— Exercise brief —
Find the lines of the listing that contain the string "laid", and return them.

·····

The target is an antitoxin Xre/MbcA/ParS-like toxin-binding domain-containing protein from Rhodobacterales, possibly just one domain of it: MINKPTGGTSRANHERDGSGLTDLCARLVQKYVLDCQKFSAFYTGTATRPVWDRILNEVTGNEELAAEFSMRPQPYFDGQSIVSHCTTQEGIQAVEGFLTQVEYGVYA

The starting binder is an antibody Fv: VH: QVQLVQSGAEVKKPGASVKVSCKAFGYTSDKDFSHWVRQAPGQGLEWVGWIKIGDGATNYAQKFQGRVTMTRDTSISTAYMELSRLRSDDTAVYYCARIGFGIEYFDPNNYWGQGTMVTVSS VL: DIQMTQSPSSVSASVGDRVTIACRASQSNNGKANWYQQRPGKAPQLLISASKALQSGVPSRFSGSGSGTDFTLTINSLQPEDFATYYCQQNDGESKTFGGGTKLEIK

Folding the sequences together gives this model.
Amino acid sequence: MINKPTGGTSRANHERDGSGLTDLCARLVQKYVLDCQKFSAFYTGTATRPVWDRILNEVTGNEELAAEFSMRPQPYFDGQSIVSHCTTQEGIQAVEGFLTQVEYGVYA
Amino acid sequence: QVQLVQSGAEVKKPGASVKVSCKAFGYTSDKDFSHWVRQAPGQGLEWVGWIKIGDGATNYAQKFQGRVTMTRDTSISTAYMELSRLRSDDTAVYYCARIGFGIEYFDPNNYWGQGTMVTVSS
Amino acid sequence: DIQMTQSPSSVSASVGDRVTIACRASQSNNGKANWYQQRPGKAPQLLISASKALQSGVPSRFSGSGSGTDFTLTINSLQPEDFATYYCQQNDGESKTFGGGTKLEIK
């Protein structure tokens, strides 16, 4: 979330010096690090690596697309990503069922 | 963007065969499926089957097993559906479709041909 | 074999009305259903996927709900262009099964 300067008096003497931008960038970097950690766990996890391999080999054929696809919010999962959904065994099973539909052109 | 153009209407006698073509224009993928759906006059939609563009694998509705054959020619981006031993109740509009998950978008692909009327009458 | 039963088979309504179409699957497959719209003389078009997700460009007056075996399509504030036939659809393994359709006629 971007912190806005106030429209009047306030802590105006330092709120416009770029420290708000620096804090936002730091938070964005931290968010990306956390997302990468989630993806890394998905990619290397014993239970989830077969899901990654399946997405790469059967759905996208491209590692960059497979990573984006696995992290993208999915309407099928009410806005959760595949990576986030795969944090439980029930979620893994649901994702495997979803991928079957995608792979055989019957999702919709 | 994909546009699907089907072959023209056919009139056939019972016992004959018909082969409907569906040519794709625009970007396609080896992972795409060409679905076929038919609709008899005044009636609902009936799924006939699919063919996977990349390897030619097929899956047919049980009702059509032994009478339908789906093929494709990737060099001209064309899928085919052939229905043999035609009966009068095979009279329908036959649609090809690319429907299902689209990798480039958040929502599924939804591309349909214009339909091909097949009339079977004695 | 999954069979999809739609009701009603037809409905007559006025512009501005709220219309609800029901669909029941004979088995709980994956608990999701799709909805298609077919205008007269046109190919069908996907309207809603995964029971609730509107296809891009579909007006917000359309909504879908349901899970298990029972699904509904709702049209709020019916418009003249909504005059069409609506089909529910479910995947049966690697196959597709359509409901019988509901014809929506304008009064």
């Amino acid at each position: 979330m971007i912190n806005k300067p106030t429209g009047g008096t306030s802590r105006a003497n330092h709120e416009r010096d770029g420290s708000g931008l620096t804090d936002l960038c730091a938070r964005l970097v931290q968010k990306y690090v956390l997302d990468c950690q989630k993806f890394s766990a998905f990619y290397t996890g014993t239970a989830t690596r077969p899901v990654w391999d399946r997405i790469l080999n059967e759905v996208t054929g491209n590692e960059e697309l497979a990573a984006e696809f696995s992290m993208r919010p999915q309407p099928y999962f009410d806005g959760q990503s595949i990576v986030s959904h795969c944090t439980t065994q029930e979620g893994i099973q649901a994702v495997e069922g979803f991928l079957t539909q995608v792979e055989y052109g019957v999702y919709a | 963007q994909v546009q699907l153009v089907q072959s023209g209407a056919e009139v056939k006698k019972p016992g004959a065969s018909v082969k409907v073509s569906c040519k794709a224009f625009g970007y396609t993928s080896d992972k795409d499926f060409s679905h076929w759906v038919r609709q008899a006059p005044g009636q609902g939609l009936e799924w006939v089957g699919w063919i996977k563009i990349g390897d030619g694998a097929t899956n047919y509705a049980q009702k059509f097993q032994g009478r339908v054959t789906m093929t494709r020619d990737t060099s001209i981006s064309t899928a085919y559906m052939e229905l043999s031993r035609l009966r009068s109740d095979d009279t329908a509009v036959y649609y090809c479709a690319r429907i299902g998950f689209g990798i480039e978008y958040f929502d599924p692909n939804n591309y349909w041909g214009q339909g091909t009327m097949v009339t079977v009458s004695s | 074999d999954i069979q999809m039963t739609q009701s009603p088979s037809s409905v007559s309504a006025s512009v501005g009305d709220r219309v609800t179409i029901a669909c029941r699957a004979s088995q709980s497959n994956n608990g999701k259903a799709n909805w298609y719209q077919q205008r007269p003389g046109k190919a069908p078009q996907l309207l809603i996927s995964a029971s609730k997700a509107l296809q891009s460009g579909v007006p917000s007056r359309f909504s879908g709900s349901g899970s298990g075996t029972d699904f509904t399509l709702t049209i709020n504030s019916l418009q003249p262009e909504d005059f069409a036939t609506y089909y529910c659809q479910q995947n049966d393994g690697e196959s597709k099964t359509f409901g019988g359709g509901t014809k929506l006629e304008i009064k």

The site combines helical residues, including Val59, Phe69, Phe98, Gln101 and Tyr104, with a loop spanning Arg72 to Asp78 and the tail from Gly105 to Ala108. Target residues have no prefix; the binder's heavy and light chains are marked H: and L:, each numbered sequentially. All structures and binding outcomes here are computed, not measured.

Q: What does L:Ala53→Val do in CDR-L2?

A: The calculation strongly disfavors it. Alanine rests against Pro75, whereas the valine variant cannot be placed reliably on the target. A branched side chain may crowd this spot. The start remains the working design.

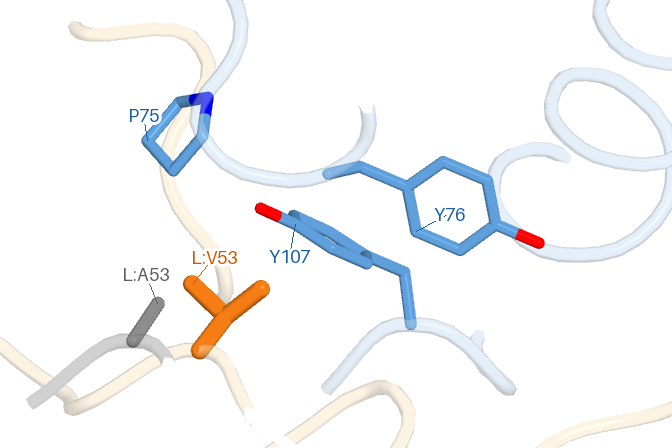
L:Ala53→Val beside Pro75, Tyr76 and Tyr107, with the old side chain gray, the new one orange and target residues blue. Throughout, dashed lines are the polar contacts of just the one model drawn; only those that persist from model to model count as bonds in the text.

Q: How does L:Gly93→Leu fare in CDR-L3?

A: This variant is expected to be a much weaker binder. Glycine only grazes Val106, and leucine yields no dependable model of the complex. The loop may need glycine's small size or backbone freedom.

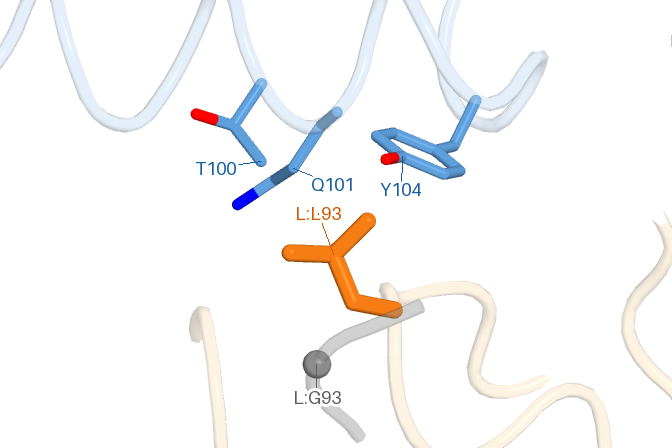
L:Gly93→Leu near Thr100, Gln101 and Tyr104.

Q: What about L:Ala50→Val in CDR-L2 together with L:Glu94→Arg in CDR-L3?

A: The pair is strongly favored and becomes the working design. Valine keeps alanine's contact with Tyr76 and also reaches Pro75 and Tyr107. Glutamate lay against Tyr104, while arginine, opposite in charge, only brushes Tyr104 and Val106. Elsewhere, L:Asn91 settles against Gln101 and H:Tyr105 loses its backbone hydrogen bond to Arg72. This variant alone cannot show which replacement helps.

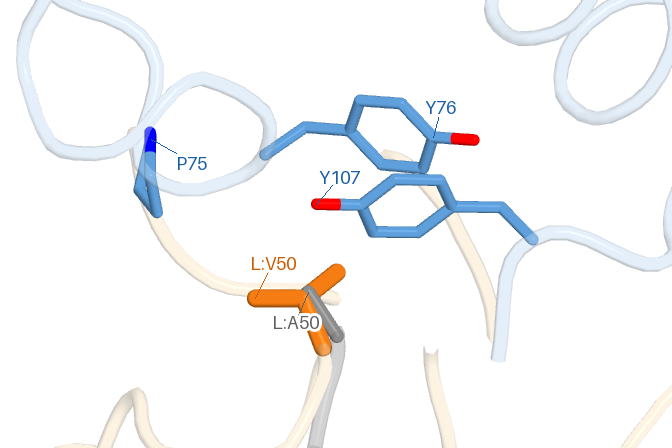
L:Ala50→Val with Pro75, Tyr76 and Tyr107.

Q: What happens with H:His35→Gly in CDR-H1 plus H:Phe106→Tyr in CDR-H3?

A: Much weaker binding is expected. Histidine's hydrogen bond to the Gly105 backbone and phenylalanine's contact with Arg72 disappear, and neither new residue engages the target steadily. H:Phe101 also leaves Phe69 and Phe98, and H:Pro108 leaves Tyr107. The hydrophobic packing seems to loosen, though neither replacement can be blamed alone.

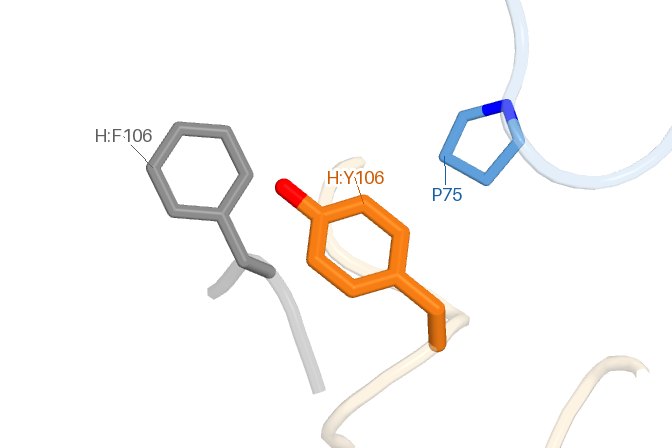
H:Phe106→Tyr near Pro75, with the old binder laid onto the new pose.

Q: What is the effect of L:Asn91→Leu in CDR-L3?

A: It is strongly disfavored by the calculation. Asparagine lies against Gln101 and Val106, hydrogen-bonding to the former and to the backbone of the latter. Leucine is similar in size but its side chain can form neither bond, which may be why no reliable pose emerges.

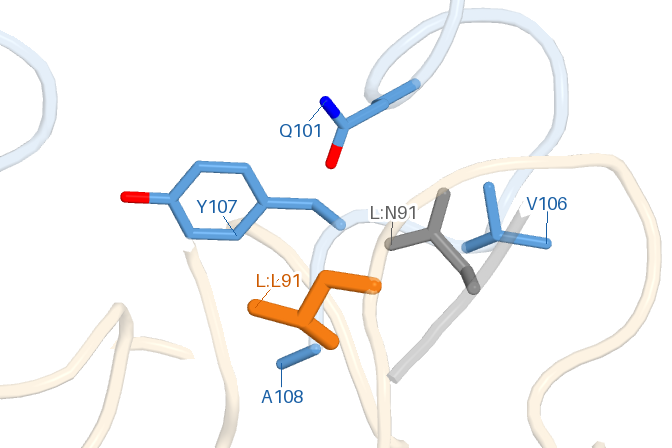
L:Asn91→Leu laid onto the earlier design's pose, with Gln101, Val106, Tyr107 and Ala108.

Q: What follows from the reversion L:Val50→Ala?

·····

— Exercise answer —
H:Phe106→Tyr near Pro75, with the old binder laid onto the new pose.
L:Asn91→Leu laid onto the earlier design's pose, with Gln101, Val106, Tyr107 and Ala108.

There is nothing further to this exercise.